New Normal of Masks Is an ‘Added Barrier' for Deaf and Hard-of-Hearing Community

"We have no other way if we can't hear and we can't see the words being formed on the mouth. It's a huge challenge," an American Sign Language expert said

LIONEL BONAVENTURE/AFP via Getty Images

French leather creator Anissa Mekrabech, 30 year-old, wearing the protective face mask she created for the deaf and the hearing-impaired people poses in Toulouse, southern France on April 14, 2020, during a strict lockdown across France to stop the spread of COVID-19, caused by the novel coronavirus. – “Your lips are my ears”: under this slogan, Anissa Mekrabech from Toulouse, southern France, has just launched a crowdfunding to develop a transparent “inclusive” mask allowing the lip reading for the deaf and the hearing-impaired people.

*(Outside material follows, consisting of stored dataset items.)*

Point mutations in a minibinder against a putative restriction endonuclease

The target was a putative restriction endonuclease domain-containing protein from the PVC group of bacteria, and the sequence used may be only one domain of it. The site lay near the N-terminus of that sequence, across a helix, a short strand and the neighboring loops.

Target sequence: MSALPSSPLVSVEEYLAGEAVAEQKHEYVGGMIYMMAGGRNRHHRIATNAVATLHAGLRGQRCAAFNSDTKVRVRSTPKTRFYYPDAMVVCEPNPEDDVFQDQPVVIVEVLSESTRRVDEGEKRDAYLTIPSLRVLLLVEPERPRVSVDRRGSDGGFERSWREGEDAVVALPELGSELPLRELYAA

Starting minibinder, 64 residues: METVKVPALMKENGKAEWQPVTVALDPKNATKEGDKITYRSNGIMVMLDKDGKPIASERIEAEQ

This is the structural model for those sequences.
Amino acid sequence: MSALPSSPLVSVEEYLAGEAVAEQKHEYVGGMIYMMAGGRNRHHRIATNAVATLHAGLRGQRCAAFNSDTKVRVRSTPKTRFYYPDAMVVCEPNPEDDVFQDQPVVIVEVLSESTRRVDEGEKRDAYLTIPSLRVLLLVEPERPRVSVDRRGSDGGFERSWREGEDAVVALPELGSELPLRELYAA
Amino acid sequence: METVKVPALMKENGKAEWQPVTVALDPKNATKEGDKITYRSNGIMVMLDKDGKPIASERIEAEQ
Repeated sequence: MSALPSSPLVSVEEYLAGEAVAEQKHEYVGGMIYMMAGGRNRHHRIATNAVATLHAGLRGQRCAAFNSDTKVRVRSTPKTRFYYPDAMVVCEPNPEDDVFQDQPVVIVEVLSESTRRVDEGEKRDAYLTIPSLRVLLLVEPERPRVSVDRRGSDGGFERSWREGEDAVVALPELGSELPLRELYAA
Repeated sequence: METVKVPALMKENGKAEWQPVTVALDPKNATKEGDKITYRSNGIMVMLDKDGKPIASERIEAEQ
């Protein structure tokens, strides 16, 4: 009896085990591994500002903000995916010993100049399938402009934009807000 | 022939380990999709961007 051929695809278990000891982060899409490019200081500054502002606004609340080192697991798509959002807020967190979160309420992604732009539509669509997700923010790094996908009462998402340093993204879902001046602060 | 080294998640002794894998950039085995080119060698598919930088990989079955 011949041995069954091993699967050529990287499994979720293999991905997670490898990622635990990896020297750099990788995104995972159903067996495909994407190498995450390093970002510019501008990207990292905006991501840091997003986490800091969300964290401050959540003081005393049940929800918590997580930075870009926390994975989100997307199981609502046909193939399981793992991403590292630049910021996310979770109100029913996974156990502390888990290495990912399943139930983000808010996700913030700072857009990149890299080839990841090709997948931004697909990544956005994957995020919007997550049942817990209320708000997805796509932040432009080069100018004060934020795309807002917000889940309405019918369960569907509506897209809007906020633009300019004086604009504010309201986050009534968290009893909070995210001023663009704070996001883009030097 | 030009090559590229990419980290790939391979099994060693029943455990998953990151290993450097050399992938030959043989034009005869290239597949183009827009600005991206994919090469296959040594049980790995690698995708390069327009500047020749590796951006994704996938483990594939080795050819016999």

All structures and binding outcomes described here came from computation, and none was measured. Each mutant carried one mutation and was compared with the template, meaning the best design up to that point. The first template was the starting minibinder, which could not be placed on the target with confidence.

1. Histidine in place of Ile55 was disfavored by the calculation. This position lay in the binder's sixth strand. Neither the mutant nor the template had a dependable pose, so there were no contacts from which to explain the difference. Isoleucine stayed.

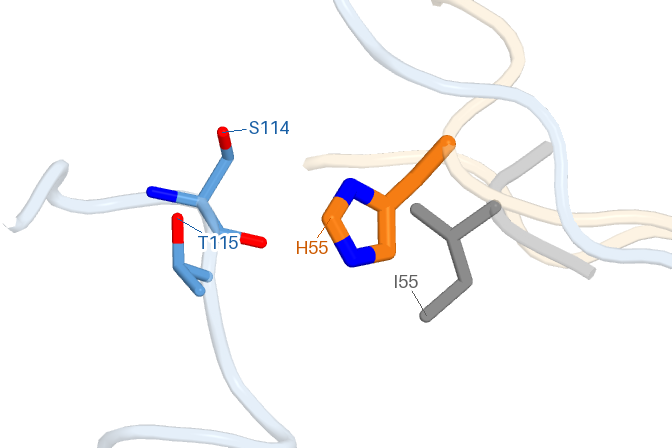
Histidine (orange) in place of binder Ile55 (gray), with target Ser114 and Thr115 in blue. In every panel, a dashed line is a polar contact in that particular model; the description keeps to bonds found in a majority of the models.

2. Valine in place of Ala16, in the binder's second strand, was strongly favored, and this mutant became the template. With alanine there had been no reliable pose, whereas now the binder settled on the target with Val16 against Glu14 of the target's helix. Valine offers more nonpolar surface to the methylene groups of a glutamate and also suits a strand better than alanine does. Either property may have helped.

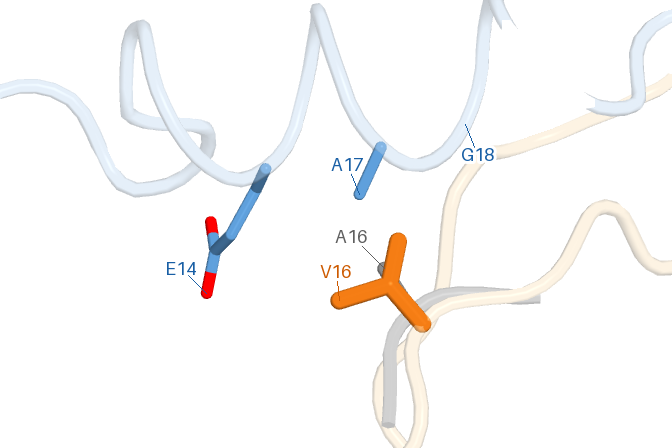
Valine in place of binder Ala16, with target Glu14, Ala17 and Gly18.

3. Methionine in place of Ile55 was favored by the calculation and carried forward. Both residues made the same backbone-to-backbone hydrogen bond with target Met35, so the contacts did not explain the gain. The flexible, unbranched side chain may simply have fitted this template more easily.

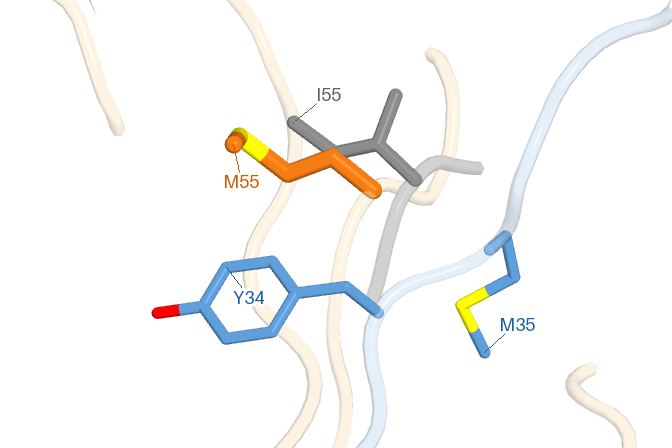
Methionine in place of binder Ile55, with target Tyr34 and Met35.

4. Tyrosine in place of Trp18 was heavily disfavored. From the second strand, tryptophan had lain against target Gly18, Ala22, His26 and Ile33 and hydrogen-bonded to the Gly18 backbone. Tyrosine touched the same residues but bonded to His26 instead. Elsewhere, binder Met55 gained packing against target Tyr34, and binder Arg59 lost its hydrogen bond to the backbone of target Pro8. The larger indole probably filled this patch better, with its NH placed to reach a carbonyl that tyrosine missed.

No outfit is complete without a mask these days.

Recommended by the Centers for Disease Control and Prevention and sometimes required by businesses, face coverings have become a new social standard in many parts of America. But while masks serve as barriers to the spread of COVID-19, they've also become an additional barrier in communicating for those who are deaf and hard of hearing.

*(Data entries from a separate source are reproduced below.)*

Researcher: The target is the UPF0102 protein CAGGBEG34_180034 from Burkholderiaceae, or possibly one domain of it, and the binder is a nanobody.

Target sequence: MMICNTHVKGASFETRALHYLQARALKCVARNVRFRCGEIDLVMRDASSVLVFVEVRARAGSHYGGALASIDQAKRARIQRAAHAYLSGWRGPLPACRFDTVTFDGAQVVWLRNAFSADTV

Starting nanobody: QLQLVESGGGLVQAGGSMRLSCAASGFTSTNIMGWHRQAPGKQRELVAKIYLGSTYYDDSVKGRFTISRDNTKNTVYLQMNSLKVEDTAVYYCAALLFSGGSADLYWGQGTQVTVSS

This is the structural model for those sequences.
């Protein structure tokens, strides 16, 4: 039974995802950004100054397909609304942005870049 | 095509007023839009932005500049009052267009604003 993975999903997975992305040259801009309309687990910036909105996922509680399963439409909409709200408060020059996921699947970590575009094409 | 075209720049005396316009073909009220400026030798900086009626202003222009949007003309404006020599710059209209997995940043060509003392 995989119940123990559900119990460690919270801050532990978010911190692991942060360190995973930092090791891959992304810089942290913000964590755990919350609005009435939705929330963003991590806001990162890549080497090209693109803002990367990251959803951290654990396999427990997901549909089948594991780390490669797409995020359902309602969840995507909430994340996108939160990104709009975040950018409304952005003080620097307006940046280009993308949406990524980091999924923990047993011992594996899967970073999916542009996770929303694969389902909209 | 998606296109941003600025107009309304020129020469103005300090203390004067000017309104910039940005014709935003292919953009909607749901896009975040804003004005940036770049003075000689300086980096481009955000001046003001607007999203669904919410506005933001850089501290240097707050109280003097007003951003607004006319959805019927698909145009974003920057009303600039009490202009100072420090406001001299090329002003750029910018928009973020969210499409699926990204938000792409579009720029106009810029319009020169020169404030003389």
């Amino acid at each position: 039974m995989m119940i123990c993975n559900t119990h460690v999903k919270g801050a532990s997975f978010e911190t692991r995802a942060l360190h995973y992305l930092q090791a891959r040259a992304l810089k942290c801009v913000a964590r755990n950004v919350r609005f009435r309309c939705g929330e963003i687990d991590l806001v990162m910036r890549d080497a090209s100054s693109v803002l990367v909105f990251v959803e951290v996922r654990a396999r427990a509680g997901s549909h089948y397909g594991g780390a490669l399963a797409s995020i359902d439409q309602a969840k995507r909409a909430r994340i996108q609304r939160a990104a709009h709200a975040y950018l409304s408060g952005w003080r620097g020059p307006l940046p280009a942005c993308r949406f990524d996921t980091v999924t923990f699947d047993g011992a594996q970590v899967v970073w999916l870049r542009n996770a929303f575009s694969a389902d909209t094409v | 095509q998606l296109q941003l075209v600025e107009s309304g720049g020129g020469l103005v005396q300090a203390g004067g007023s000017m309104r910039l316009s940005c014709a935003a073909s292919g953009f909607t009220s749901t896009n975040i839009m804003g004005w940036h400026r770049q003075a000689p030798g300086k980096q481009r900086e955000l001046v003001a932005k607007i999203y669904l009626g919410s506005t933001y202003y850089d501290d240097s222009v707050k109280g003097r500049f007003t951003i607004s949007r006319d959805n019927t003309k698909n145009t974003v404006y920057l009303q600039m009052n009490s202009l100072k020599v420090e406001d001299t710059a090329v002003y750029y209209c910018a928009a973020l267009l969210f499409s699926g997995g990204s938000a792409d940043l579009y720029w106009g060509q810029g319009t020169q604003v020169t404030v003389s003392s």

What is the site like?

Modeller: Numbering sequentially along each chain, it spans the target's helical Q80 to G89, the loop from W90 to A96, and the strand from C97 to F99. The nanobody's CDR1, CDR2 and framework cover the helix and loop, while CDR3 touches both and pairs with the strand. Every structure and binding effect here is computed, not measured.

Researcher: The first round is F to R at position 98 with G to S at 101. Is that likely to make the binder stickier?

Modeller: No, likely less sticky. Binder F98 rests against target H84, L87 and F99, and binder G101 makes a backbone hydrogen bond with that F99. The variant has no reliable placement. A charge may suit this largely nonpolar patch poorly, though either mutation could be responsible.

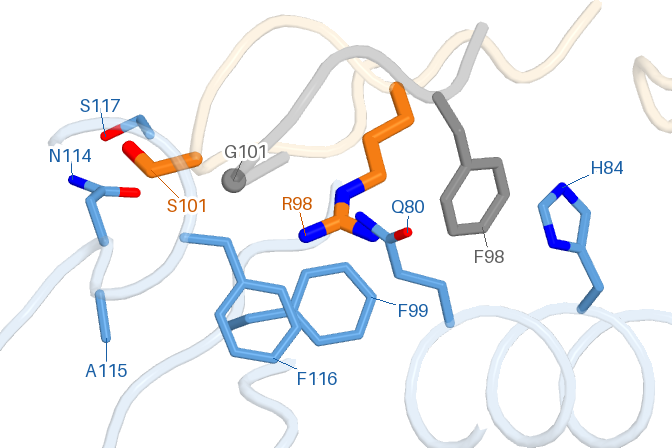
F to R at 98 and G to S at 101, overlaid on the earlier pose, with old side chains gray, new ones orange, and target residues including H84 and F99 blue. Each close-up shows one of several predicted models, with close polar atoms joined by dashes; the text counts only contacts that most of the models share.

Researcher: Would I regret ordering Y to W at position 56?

"The best word to describe it would be a challenge," Brenda Schertz, a senior lecturer of American Sign Language at Cornell University, said in an ASL-interpreted phone call with NBC News. With 48 million Americans who are deaf or hard of hearing, according to a 2011 Johns Hopkins University study, the problem affects a significant part of the population on a daily level.

"Going into the grocery story or the bank or really any other public place, we are heavily dependent on facial expression and visual cues on peoples' faces, and some of us can lip-read ... and no longer do we have access to that, because everyone has masks on."